Background: This study was to elucidate the impact of blast-induced neurotrauma (BINT) on phosphoproteome networks and cognition in a genetically heterogeneous population of mice (rTg4510) with the human tau P301L mutation linked to Alzheimer's disease-related dementia (ADRD) including frontotemporal dementia.

Method: Mild traumatic brain injury was induced in rTg4510 mice exposed to a single low-density blast (LIB) at an upright position. After assessment of cognitive function by the automated-Home Cage Monitoring (aHCM) system, frontal cortex tissue was collected at 40 days post-injury. The label-free tandem mass spectrometry using the data-independent acquisition and parallel accumulation-serial fragmentation techniques for quantitative proteomics and weighted peptide co-expression-network analysis (WpCNA) approaches were used to evaluate phosphoproteomes in association with synaptic function and learning ability.

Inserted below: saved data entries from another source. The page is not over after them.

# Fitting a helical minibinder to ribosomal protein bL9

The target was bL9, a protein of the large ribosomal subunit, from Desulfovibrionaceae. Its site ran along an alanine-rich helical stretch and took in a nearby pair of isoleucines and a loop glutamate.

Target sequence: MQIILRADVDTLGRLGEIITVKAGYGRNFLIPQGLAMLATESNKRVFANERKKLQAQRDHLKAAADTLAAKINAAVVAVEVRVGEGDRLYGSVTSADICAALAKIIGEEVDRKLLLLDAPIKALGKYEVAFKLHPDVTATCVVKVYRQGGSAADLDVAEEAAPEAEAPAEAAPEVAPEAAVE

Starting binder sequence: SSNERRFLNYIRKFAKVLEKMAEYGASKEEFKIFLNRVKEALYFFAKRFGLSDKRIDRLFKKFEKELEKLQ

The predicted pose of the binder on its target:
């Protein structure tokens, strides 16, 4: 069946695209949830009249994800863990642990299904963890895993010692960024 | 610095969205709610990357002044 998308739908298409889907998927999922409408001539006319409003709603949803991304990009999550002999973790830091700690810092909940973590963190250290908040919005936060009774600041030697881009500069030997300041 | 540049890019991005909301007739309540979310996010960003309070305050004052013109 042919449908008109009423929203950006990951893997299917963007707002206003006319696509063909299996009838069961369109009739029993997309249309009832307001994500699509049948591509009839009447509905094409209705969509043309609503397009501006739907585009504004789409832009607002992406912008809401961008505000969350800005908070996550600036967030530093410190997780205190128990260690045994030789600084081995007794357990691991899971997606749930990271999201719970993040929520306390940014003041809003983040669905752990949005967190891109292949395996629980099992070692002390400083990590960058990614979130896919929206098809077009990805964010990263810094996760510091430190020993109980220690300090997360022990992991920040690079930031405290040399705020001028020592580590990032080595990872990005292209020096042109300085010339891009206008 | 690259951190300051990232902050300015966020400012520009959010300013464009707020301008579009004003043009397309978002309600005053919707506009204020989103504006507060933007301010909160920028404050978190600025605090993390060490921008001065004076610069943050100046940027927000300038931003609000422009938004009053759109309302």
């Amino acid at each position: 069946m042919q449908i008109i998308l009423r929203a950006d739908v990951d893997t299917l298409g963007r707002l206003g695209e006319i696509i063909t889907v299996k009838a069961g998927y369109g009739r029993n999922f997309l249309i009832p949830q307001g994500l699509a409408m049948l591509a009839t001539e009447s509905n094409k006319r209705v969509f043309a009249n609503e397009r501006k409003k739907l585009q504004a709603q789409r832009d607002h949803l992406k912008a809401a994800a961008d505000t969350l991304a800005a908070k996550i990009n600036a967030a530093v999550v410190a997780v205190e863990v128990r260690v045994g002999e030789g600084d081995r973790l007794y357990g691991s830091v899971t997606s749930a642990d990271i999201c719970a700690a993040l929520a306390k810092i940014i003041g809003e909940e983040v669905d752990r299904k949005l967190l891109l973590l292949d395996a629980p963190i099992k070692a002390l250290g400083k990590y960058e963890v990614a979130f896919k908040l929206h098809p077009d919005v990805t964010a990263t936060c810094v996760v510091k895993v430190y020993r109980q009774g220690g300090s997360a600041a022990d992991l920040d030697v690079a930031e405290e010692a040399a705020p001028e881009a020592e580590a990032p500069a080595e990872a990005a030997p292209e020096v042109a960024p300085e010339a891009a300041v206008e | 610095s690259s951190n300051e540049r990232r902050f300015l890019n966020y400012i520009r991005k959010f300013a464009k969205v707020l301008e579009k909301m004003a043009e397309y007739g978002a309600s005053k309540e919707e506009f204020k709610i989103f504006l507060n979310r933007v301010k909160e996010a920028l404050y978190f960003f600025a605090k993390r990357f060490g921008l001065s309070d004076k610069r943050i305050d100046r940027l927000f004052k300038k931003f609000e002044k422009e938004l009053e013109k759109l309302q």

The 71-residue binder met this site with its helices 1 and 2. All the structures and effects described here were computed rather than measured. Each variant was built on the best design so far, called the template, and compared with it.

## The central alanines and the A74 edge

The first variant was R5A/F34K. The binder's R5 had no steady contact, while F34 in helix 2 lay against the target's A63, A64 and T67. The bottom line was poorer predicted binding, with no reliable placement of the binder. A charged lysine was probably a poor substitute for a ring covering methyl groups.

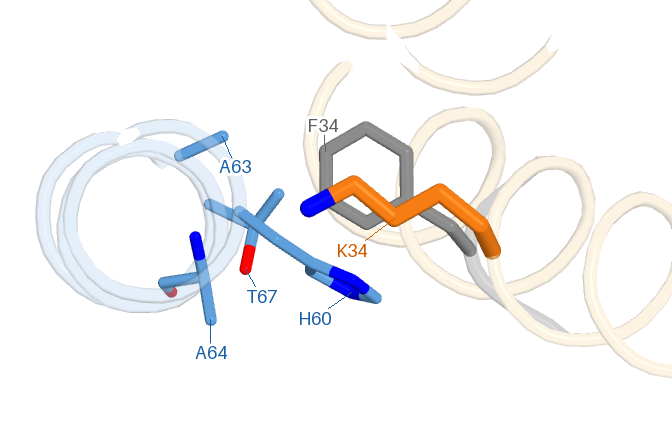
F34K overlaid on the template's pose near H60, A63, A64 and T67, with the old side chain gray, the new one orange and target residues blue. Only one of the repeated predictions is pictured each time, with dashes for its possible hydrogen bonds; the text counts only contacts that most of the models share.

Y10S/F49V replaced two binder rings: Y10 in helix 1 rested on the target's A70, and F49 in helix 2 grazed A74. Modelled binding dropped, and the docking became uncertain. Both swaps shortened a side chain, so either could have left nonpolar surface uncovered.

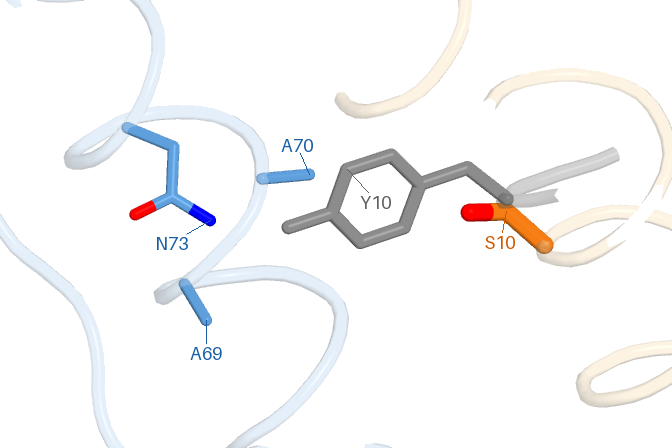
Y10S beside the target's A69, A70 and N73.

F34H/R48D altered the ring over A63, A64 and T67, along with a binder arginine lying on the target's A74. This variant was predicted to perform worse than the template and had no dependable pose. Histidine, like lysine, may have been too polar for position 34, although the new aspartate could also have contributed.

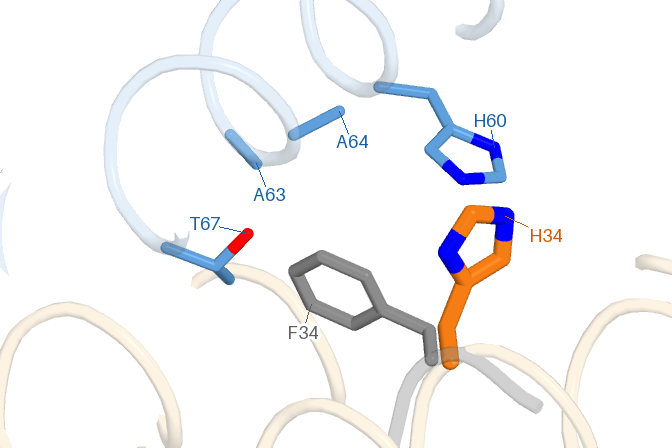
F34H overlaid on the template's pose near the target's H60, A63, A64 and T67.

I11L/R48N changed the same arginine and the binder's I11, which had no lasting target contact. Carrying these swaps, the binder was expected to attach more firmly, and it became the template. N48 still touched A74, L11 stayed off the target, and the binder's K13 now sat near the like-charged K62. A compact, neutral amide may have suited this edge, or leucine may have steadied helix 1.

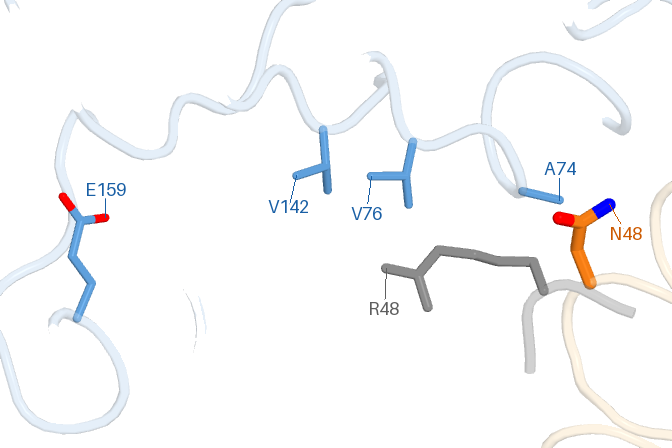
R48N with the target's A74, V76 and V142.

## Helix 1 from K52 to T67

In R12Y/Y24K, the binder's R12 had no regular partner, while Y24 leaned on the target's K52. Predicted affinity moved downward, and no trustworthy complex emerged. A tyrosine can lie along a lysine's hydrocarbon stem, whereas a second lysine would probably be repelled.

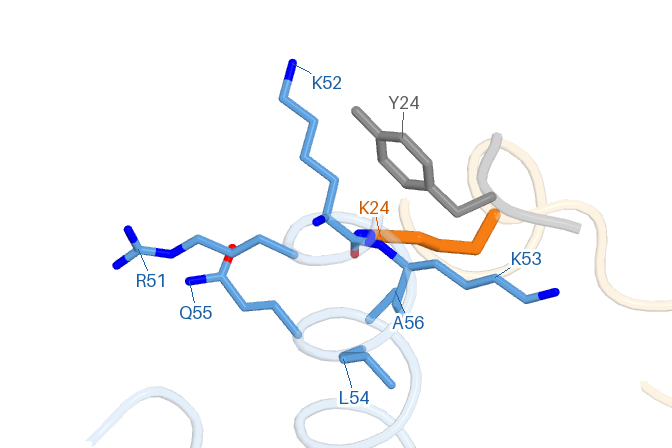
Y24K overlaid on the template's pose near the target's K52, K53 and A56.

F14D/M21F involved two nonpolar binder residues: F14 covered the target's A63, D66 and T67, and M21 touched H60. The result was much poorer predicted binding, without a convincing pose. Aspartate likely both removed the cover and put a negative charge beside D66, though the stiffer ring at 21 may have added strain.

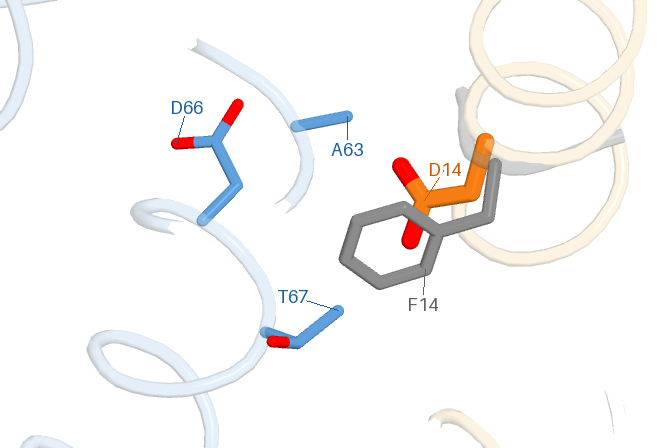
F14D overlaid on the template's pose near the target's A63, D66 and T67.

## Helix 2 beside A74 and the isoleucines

Result: In this study, blast-exposed rTg4510 mice demonstrated a lower learning index, using the CognitionWall test by aHCM, compared to all other groups including non-carrier unexposed sham controls. Among total 17,637 phosphopeptides identified, 706 and 550 were significantly changed in rTg4510 and non-carrier LIB-exposed mice relative to unexposed sham controls, respectively. Using WpCNA, we found phosphopeptide networks tied to associative learning and mossy-fiber pathways, which predicted learning outcomes. Phosphopeptide expression in these networks were inversely related to learning and linked to synaptic dysfunction, cognitive decline, and dementia. LIB selectively increased pSer262 Tau in rTg4510, a site implicated in initiating tauopathy.

Conclusion: This study unveils the relationship between ADRD genetic susceptibility, BINT, and cognitive decline, thus offering potential pathways as therapeutic targets for precision medicine to alleviate the disease burden among those affected by BINT.